[Opening Supplied records section]

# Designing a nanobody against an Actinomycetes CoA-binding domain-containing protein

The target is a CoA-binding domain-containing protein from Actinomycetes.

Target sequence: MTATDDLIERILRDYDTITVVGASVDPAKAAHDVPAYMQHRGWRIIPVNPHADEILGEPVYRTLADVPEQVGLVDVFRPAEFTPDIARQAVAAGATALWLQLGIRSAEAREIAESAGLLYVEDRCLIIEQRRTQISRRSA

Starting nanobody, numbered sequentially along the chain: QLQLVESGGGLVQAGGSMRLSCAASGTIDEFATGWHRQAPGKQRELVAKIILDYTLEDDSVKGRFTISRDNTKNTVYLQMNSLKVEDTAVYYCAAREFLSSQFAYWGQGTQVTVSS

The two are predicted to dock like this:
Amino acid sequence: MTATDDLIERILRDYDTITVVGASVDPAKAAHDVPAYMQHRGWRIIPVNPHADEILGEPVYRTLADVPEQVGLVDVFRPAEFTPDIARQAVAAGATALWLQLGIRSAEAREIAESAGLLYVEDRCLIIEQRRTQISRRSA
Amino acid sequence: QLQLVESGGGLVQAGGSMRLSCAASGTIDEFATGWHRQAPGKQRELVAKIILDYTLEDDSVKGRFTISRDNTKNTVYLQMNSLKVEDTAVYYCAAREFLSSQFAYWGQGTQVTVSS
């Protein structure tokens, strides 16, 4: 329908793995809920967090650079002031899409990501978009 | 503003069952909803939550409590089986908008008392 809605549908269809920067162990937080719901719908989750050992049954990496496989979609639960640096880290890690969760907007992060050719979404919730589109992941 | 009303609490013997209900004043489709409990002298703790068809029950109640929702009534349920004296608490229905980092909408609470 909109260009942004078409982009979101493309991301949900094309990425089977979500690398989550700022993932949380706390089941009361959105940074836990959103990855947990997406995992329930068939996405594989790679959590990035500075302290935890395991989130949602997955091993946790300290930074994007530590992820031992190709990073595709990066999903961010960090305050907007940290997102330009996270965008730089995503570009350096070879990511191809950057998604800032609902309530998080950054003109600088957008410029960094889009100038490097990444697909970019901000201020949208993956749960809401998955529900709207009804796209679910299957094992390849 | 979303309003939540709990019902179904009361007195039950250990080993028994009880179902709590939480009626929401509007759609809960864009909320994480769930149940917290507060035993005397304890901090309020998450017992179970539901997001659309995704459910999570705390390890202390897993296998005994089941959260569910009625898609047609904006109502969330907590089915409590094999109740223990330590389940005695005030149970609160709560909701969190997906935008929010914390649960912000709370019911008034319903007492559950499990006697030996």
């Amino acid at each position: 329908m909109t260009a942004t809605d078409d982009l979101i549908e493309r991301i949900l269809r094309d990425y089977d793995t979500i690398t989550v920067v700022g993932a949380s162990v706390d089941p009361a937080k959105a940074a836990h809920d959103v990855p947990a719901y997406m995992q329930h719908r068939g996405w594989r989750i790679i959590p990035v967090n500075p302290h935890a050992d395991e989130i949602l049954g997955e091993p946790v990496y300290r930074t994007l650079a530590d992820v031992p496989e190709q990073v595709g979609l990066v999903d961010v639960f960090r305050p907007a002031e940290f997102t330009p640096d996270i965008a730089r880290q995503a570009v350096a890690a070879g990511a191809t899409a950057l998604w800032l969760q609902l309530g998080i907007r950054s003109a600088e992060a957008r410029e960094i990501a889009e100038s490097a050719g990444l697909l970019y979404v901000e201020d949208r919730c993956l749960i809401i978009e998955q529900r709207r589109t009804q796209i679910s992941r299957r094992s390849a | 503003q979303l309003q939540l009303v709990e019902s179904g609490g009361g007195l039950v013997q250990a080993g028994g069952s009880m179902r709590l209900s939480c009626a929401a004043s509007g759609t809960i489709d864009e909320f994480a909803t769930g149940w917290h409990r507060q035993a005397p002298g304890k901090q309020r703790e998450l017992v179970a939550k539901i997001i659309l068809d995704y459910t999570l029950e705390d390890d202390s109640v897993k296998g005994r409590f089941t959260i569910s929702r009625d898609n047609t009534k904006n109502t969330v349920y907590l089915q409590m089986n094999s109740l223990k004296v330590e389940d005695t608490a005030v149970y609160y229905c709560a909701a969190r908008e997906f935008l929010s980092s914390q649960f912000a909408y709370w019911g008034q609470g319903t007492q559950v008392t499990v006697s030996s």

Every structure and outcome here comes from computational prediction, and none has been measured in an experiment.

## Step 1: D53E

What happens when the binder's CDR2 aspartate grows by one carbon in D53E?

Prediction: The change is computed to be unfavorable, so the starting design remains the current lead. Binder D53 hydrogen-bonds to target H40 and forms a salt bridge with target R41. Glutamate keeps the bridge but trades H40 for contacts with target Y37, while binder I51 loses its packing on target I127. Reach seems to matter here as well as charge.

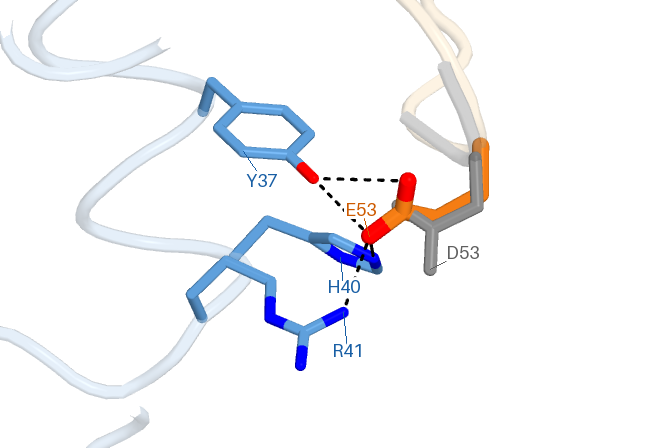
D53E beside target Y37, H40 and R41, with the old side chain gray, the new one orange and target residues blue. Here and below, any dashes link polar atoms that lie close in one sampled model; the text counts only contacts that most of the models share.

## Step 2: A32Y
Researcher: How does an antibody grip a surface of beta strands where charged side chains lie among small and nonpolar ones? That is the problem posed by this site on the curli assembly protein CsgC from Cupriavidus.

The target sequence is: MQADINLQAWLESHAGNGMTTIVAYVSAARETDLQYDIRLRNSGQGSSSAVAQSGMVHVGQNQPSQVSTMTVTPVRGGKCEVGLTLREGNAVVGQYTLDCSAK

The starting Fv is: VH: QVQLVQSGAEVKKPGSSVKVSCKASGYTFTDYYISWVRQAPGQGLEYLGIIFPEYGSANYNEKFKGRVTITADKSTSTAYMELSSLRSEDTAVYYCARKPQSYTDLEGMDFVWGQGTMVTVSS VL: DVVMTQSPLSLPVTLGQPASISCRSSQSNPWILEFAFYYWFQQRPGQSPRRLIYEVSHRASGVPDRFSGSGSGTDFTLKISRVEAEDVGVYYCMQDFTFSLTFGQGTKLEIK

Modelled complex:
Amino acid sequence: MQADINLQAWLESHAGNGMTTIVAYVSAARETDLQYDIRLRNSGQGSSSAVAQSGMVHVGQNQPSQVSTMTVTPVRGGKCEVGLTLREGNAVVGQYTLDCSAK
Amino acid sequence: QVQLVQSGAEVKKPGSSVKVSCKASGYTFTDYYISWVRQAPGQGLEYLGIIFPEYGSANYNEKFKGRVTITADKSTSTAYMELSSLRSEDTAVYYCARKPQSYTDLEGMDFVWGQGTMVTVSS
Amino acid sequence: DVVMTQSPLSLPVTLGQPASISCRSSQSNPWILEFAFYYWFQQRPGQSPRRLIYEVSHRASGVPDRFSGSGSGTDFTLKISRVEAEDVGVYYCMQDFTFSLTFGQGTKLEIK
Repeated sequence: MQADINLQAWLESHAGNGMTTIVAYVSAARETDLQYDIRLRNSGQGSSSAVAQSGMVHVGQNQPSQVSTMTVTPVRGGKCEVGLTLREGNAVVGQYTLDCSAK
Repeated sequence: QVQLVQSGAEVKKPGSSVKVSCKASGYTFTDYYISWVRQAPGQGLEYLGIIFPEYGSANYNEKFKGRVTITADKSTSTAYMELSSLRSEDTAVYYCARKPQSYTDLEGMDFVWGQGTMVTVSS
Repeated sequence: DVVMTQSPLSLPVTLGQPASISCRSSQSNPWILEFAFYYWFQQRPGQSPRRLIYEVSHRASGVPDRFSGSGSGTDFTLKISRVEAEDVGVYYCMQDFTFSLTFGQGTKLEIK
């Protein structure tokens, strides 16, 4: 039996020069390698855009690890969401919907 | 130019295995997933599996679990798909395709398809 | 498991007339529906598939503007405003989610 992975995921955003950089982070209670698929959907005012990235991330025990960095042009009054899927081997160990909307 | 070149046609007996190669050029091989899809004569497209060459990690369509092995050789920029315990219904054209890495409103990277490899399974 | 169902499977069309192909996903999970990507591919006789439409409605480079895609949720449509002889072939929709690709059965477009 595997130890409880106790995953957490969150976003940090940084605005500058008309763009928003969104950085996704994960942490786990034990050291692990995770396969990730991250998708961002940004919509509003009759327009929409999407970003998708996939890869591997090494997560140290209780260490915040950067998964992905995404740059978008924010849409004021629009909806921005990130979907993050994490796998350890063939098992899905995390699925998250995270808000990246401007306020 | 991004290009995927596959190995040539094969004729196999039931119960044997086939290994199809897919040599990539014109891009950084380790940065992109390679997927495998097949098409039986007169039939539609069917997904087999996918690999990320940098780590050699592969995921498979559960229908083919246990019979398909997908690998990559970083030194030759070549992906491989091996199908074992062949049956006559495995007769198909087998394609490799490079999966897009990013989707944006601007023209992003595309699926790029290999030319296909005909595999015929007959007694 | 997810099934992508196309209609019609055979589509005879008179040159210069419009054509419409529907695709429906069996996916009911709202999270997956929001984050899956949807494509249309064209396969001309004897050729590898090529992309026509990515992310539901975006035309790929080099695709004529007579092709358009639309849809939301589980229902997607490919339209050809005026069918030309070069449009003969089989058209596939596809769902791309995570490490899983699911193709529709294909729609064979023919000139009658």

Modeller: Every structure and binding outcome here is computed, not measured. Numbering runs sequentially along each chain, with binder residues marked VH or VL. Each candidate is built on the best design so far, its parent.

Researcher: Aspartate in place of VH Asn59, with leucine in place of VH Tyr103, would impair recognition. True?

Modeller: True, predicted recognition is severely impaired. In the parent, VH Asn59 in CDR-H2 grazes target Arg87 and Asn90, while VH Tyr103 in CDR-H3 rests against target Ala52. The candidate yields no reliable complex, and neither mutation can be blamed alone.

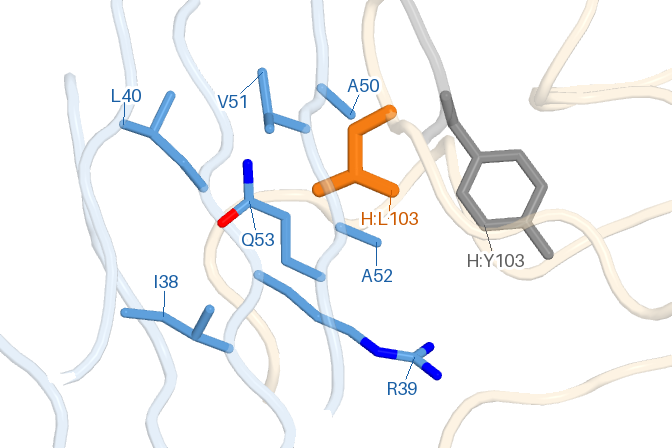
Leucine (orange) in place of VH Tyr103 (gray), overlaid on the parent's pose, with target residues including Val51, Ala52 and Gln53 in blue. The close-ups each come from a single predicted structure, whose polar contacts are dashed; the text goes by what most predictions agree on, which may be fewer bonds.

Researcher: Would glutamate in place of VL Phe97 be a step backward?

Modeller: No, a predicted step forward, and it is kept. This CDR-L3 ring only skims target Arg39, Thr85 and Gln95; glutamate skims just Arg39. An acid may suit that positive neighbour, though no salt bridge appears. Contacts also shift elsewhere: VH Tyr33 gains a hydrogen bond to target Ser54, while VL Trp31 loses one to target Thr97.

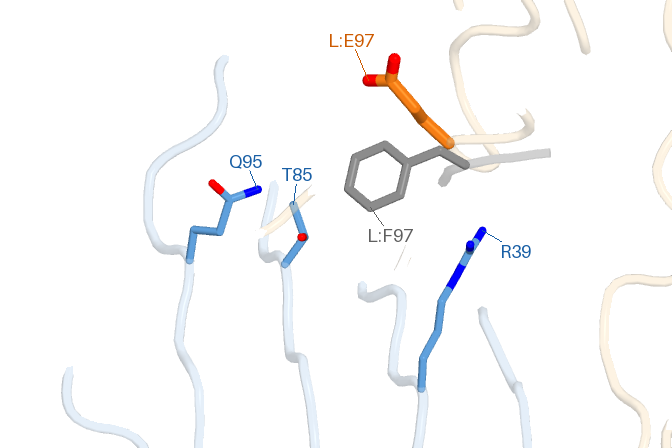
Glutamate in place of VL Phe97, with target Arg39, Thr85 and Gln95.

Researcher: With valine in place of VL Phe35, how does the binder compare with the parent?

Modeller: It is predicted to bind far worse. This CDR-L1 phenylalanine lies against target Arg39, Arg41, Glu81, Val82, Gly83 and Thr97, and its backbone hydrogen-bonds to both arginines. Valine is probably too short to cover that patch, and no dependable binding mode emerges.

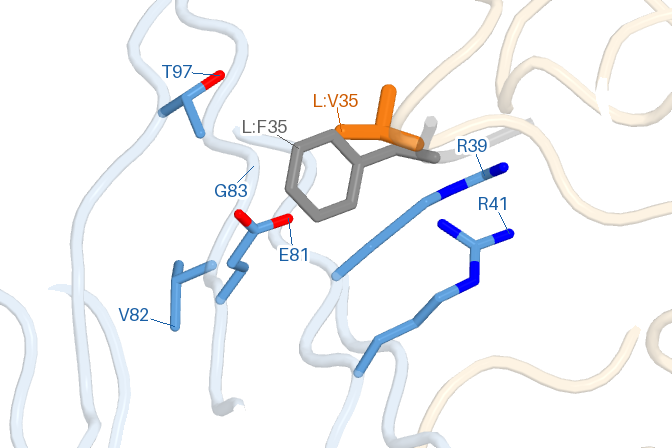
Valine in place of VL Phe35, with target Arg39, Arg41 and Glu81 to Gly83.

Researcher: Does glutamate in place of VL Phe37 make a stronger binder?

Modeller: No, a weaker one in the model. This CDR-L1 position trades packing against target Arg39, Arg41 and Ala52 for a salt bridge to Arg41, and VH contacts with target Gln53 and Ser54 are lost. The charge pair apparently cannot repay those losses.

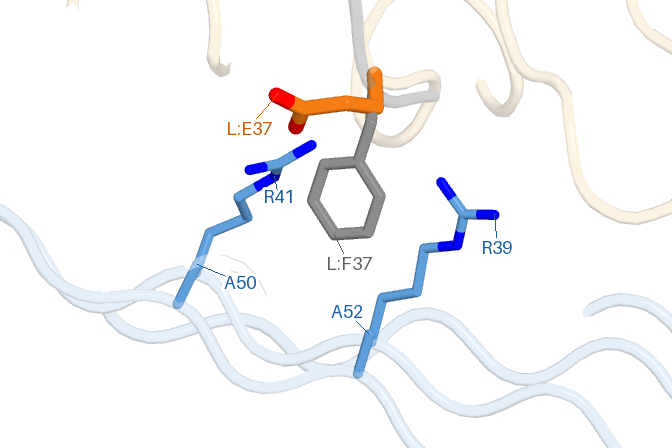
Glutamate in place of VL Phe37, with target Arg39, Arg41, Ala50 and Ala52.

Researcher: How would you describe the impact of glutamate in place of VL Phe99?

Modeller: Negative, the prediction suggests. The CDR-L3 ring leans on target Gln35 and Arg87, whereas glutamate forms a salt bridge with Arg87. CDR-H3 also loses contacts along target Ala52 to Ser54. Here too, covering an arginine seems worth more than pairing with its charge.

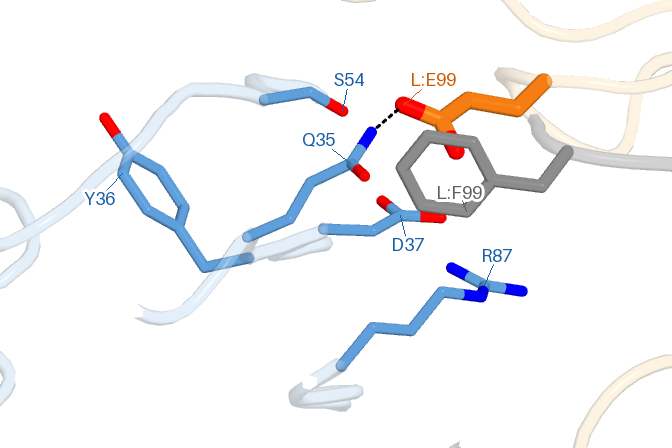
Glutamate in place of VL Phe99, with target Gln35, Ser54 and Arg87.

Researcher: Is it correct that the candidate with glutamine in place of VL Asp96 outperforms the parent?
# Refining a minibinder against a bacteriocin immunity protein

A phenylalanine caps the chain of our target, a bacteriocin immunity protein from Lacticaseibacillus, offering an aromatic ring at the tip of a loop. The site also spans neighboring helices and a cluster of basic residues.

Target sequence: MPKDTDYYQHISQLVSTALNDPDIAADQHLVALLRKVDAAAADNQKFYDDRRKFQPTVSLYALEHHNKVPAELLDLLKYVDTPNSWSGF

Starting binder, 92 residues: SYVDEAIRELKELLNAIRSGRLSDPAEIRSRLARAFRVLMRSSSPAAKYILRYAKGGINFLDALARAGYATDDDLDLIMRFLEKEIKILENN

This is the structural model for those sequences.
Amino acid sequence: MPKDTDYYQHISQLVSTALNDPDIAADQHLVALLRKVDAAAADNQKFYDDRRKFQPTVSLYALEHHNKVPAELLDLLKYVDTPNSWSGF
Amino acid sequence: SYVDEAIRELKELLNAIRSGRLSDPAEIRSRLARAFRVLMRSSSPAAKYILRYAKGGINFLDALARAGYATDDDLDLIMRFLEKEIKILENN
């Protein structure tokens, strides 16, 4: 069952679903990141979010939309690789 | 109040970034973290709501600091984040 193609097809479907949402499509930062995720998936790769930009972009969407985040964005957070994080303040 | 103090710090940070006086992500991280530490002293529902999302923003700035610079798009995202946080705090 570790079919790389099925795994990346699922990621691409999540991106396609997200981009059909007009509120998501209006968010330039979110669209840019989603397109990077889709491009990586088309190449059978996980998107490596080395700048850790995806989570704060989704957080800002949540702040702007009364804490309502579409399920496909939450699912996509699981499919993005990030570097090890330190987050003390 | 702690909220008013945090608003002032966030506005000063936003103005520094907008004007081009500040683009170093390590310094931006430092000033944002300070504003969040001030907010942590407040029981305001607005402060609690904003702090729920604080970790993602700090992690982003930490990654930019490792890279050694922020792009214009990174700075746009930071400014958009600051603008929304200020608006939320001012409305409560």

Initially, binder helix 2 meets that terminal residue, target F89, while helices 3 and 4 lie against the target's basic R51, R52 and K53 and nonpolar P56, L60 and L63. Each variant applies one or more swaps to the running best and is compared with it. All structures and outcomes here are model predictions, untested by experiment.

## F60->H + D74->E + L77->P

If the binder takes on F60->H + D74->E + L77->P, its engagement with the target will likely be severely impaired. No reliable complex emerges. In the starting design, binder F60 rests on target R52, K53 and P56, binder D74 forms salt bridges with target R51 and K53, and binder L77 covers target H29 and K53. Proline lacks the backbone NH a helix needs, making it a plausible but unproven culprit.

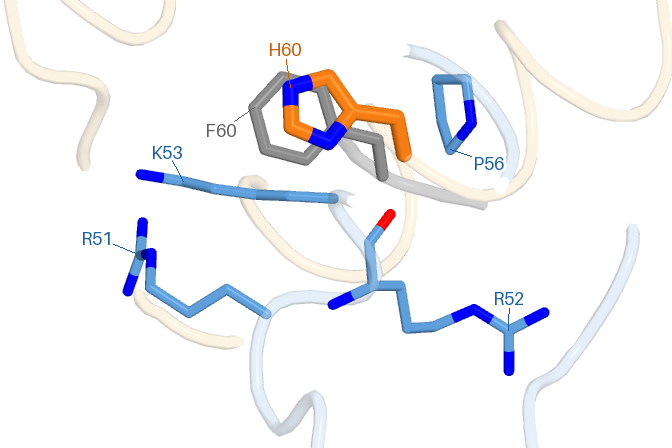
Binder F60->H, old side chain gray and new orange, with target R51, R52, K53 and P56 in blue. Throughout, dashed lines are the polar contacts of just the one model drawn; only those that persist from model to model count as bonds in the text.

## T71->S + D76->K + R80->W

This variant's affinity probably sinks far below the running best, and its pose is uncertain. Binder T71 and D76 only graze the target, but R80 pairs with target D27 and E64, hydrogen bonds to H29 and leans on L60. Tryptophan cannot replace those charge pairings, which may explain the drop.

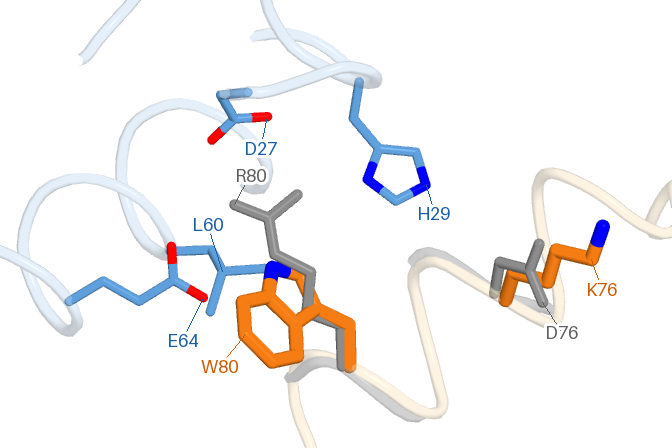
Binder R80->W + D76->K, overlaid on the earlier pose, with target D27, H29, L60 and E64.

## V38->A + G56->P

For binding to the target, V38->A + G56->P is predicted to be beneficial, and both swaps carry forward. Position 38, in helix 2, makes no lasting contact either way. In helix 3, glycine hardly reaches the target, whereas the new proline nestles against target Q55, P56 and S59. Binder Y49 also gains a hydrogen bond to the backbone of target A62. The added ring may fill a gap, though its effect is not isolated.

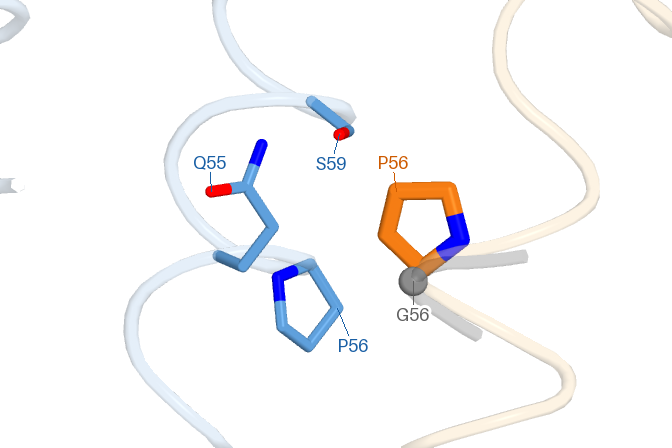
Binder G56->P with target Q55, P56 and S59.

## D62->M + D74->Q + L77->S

[Closing Supplied records section]

Would you copy the lines above exactly, starting with the one that has "Modeller: Every structure" and ending with the one that has "Researcher: Would glutamate", both included, without the pictures?

:: Your solution ::
Modeller: Every structure and binding outcome here is computed, not measured. Numbering runs sequentially along each chain, with binder residues marked VH or VL. Each candidate is built on the best design so far, its parent.

Researcher: Aspartate in place of VH Asn59, with leucine in place of VH Tyr103, would impair recognition. True?

Modeller: True, predicted recognition is severely impaired. In the parent, VH Asn59 in CDR-H2 grazes target Arg87 and Asn90, while VH Tyr103 in CDR-H3 rests against target Ala52. The candidate yields no reliable complex, and neither mutation can be blamed alone.

Leucine (orange) in place of VH Tyr103 (gray), overlaid on the parent's pose, with target residues including Val51, Ala52 and Gln53 in blue. The close-ups each come from a single predicted structure, whose polar contacts are dashed; the text goes by what most predictions agree on, which may be fewer bonds.

Researcher: Would glutamate in place of VL Phe97 be a step backward?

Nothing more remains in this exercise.